Financing for additional efficiency improvements has always been a challenge in energy efficiency markets, with regulations being a key driver of investment. Navigant Research currently expects the highly energy efficient electric HVAC, associated controls, building envelope, and installation and commissioning markets to grow at a compound annual growth rate of 4.8% from 2019 to 2028, reaching $269 billion in 2028. City implementation plans must create frameworks to reduce the split incentive building developers and owners face and incent highest efficiency standards to spur market growth.

Building Decarbonization Technologies Revenue by Region, World Markets:
2019-2028

(Source: Navigant Research)

Community and district-based planning also can be key. For electrification to reap maximum benefits without outsized effects on natural gas and electricity distribution infrastructure, electrification can be pursued by districts. District-based projects can capitalize on the economies of scale in electrification and reduce the effects on natural gas infrastructure. Strategies such as district heating and cooling driven by heat recovery processes from industry, transportation, and waste can meet heating and cooling needs of healthcare and educational campuses, as well as small city districts.
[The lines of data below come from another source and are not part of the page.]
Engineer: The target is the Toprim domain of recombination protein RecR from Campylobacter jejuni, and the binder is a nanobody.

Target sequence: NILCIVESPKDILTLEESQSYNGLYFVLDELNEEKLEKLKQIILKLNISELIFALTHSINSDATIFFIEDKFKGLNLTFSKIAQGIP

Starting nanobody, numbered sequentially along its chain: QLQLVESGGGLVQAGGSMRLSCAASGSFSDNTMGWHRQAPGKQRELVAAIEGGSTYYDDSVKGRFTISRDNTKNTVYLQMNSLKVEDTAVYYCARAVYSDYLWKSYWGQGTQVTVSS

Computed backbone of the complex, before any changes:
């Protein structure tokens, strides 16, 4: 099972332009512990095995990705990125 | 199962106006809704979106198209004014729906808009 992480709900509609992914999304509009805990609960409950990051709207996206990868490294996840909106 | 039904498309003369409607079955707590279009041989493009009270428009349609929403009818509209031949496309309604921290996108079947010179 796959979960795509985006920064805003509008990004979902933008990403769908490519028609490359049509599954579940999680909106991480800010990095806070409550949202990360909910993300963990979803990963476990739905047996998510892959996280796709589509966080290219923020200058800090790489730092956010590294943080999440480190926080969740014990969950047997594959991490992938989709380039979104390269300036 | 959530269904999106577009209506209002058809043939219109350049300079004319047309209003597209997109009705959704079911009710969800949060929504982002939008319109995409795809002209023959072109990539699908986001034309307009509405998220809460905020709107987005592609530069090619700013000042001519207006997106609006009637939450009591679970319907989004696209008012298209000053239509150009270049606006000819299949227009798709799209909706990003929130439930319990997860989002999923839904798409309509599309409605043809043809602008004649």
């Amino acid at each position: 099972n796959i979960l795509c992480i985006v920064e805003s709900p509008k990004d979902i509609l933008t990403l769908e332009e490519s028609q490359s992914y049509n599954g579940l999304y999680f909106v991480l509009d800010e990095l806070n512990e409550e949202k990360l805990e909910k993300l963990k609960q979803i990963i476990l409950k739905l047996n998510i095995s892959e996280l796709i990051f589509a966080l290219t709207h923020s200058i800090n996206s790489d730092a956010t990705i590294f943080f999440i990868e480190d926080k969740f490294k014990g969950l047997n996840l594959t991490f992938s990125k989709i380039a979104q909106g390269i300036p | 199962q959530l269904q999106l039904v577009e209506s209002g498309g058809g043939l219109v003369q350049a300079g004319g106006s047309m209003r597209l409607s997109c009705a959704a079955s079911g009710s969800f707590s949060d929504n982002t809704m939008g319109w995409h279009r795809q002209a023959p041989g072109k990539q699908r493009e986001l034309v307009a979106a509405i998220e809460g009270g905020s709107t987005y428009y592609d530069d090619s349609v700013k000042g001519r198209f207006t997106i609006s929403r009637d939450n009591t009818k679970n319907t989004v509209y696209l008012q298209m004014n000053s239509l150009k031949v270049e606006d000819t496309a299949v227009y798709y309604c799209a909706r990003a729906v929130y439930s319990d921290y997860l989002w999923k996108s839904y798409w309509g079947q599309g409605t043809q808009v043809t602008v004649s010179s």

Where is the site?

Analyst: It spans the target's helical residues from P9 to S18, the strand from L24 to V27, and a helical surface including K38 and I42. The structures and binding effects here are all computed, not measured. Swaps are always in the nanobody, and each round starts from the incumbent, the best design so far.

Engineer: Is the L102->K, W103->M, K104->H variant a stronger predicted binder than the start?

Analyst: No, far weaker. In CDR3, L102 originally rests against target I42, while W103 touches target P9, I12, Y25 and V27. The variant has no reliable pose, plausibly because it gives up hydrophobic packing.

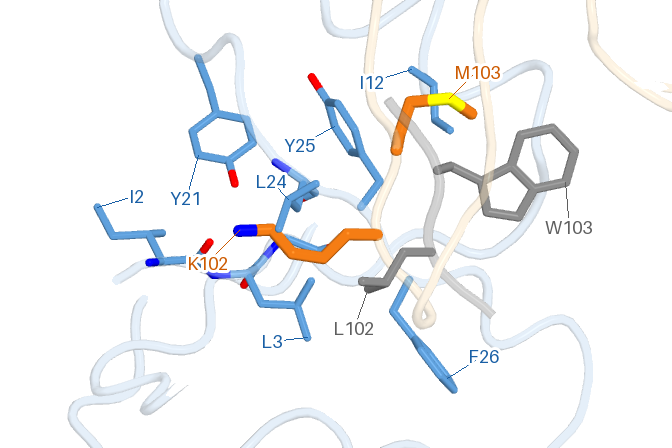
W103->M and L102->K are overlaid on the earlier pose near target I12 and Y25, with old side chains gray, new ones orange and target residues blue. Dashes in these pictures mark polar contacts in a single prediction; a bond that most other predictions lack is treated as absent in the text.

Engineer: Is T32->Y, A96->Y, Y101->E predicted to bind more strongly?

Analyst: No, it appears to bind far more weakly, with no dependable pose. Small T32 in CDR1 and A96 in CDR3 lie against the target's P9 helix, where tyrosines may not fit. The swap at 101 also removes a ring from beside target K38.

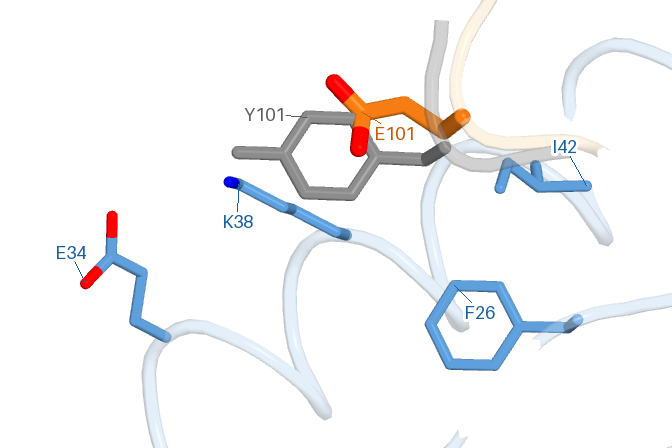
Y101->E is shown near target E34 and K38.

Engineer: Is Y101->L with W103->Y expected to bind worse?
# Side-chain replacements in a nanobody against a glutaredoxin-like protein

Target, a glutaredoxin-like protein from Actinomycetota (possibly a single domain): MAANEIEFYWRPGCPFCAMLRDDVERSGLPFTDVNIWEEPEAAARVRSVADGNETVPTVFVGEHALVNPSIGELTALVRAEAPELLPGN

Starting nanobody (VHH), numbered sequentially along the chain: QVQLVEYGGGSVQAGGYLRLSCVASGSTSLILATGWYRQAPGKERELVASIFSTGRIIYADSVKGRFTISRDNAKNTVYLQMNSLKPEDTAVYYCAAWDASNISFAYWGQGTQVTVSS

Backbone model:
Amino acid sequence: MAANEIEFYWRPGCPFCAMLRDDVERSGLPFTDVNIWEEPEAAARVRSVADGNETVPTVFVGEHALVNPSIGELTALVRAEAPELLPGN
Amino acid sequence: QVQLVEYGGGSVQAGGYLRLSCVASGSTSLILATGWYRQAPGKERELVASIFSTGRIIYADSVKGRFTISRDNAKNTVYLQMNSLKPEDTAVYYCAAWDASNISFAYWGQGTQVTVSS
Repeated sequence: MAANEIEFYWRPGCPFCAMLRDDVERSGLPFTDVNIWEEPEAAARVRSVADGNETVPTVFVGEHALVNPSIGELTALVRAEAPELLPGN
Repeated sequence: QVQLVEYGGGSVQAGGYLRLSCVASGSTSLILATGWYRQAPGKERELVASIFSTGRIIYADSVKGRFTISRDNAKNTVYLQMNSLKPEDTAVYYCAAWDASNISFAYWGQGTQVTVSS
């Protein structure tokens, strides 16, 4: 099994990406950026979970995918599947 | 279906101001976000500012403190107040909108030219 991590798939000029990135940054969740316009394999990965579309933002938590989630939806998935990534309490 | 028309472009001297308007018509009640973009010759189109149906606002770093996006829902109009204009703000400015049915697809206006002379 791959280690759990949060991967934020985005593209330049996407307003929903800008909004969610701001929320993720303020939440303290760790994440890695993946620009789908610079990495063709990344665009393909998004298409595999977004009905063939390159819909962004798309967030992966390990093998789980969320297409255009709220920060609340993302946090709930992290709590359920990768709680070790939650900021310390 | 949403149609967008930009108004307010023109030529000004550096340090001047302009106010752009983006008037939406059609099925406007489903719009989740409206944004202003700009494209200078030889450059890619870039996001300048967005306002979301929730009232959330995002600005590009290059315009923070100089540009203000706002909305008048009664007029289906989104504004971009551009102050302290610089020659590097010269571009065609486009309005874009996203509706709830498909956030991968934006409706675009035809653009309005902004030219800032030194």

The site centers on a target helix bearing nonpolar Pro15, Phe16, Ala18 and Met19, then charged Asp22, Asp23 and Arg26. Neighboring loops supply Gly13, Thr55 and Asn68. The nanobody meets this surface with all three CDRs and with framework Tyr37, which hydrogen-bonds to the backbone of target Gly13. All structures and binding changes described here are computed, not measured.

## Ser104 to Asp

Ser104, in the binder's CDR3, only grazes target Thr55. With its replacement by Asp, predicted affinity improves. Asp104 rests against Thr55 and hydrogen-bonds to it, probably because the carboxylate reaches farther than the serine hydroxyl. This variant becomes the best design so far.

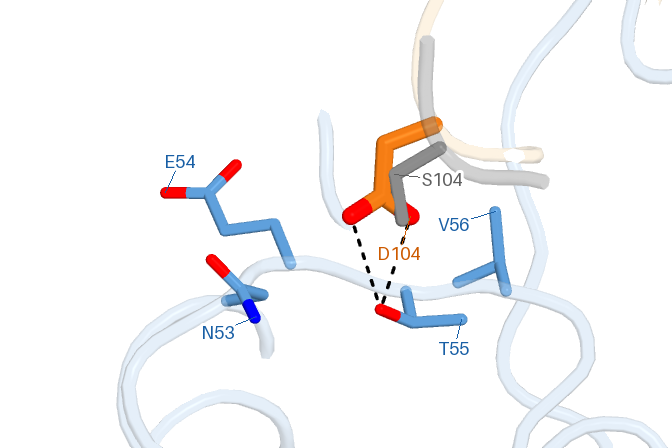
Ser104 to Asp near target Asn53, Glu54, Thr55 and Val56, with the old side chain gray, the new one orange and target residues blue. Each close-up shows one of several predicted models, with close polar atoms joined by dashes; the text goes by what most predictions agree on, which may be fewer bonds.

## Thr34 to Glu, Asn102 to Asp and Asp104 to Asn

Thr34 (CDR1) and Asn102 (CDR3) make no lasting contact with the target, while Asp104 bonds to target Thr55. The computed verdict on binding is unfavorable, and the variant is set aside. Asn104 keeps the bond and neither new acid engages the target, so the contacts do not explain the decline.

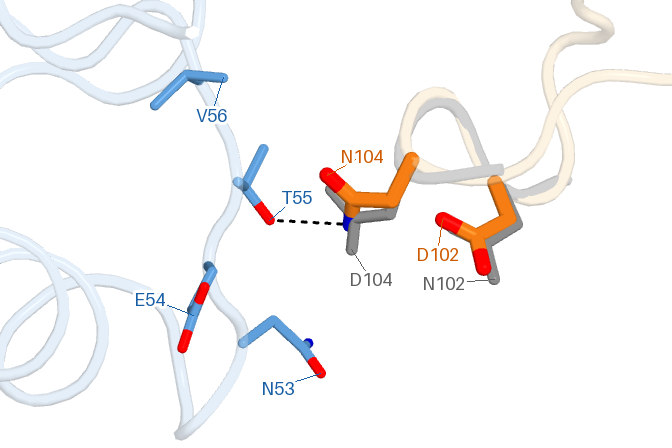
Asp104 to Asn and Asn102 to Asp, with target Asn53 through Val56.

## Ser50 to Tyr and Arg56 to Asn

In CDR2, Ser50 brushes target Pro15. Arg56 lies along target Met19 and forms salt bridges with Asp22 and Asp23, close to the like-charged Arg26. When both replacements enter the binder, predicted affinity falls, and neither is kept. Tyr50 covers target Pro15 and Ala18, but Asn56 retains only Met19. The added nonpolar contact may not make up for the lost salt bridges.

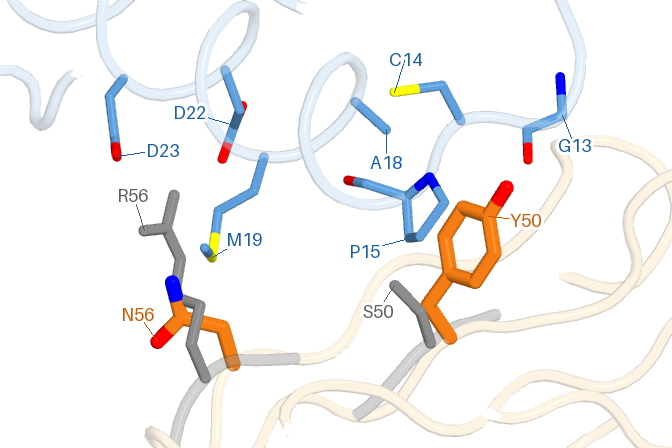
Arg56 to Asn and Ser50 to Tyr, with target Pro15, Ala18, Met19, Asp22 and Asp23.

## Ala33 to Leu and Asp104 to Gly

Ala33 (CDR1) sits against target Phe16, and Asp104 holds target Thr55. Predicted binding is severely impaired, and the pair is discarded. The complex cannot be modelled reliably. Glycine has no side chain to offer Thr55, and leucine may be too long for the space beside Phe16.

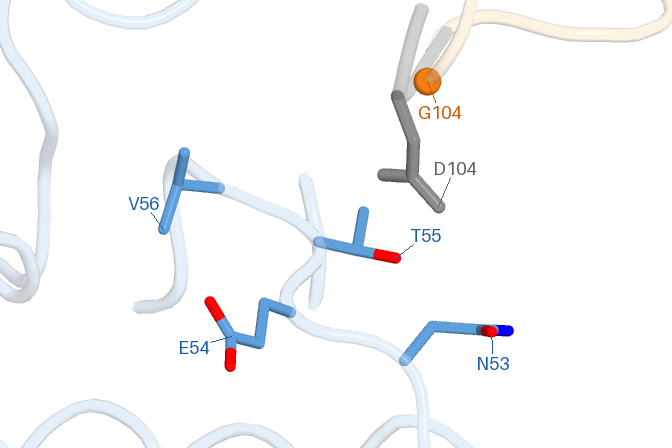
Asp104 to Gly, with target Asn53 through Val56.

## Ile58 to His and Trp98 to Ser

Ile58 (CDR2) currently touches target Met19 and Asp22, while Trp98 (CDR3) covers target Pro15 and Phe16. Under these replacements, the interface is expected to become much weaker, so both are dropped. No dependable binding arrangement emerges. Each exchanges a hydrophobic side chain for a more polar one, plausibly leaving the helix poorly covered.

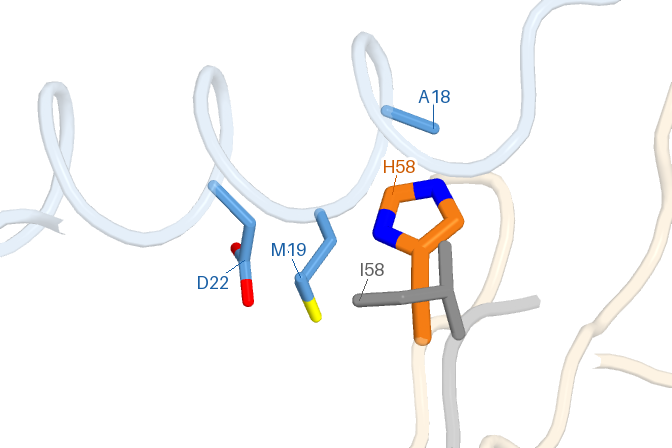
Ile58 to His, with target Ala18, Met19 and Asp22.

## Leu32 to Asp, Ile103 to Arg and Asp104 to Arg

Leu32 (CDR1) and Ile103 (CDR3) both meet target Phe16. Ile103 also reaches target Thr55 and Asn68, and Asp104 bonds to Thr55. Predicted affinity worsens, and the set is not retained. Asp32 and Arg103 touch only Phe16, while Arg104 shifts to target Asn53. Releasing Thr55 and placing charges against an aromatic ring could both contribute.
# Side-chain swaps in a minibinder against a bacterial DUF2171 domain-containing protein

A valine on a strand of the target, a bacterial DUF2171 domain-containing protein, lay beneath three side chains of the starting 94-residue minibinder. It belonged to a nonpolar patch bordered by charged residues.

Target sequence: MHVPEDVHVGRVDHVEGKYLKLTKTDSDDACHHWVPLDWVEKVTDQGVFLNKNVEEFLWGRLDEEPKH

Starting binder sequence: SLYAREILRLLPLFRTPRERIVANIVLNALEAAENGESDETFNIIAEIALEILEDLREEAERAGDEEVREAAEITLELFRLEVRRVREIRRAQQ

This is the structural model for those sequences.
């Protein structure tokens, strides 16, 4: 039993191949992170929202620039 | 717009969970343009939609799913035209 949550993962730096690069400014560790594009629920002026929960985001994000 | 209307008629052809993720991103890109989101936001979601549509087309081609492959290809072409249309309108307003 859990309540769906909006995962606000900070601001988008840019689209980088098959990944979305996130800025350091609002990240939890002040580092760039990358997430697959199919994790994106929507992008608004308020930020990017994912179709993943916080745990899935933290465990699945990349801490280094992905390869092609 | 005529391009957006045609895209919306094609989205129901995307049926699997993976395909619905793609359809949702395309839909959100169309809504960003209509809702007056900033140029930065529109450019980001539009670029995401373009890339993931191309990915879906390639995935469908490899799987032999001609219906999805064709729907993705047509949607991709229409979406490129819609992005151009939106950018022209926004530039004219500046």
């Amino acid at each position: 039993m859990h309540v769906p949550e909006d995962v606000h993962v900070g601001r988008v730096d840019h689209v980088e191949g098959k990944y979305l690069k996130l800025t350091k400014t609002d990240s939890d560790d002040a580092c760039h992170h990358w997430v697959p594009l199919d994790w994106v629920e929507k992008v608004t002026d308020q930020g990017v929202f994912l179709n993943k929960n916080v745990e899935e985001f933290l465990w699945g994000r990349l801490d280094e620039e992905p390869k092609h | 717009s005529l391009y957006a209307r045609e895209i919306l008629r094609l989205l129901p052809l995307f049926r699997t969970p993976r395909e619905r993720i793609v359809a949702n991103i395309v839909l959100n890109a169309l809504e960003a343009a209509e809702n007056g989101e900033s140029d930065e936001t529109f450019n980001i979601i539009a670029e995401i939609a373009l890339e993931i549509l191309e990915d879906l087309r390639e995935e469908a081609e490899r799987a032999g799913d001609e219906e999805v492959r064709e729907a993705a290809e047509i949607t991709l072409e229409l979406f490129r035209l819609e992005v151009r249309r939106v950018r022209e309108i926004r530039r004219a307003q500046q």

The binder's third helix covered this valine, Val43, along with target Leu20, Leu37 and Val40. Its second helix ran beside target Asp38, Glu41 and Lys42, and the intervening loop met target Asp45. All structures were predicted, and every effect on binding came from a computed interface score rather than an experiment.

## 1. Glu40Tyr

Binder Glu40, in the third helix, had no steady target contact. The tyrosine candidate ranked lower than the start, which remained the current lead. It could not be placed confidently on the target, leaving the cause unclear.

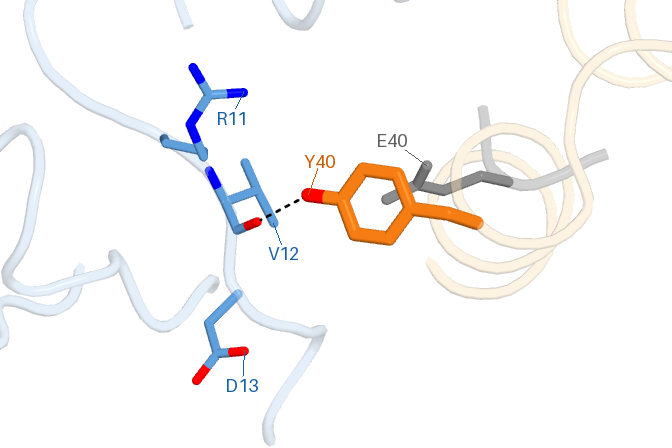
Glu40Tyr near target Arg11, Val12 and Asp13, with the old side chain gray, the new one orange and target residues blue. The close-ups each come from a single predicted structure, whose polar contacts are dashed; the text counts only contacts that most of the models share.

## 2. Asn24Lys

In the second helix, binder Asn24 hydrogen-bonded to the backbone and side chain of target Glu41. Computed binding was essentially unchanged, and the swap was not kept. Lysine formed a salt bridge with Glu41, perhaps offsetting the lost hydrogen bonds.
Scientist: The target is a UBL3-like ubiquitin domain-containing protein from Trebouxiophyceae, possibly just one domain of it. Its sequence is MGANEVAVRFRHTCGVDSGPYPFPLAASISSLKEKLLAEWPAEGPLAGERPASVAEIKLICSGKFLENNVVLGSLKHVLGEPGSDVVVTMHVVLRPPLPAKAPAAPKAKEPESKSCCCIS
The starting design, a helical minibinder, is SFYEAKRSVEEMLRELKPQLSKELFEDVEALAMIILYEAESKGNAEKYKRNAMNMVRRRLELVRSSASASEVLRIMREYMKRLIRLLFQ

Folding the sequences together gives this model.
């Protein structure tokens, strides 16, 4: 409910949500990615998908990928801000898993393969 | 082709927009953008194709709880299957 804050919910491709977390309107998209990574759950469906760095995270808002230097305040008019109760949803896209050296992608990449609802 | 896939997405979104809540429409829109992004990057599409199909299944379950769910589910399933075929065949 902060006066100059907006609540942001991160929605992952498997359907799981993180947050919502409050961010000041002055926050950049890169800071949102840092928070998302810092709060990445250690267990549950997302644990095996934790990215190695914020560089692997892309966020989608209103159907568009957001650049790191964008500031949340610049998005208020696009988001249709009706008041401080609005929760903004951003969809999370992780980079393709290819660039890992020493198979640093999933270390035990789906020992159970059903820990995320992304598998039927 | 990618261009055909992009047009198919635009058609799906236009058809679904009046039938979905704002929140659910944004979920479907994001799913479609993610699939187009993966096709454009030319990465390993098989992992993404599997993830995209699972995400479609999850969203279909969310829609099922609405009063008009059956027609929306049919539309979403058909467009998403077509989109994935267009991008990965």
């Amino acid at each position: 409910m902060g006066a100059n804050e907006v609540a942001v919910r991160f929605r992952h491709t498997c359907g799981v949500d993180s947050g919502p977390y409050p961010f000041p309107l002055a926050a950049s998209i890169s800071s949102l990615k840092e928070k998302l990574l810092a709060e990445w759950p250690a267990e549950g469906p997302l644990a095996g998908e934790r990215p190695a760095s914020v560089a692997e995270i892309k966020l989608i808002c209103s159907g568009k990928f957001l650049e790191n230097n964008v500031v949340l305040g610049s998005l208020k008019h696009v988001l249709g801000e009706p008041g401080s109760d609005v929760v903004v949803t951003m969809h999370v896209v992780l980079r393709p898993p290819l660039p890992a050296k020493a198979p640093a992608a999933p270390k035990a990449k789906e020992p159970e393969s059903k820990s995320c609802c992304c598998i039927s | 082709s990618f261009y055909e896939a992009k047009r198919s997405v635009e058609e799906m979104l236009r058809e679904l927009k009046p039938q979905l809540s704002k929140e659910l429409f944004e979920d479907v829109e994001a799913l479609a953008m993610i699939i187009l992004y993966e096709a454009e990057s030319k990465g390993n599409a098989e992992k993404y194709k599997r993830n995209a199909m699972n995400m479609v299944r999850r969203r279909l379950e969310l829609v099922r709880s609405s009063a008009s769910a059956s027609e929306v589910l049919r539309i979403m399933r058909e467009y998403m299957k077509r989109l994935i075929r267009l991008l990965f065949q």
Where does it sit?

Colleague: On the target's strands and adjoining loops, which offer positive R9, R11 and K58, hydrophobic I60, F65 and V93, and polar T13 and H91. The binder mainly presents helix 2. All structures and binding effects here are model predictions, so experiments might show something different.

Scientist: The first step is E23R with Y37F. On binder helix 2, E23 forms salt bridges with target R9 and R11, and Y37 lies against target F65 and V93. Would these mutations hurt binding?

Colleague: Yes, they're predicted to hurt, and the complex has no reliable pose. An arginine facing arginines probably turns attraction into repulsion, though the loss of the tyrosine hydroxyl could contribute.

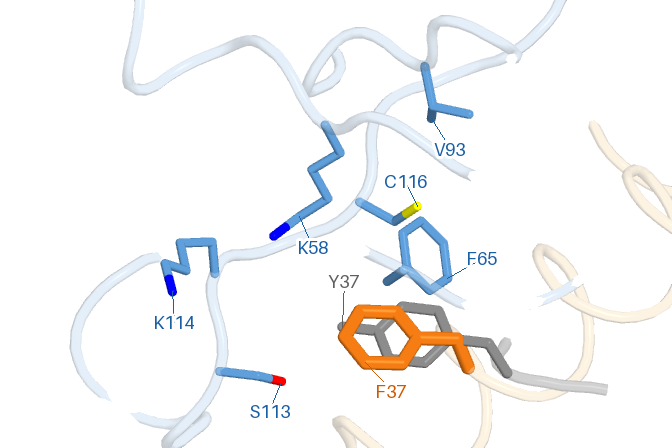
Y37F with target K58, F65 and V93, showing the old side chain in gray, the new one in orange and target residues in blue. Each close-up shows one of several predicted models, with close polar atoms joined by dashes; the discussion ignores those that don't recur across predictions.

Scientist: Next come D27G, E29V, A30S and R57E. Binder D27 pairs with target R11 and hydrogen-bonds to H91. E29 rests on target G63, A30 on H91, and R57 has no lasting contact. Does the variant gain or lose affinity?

Finally, city-utility collaboration and cooperation among gas and electric utilities, grid operators, and technology vendors are needed to maximize benefits while minimizing unintended consequences of electrification on consumers and market players. All stakeholders need to be involved in the modeling and planning that is required to assess different electrification scenarios and impact on utility grid management and grid infrastructure investments. Peak load impacts will be specific to each climate context and should be modeled with different assumptions around energy storage integration, demand response participation, energy efficiency, and natural gas and renewable gas use.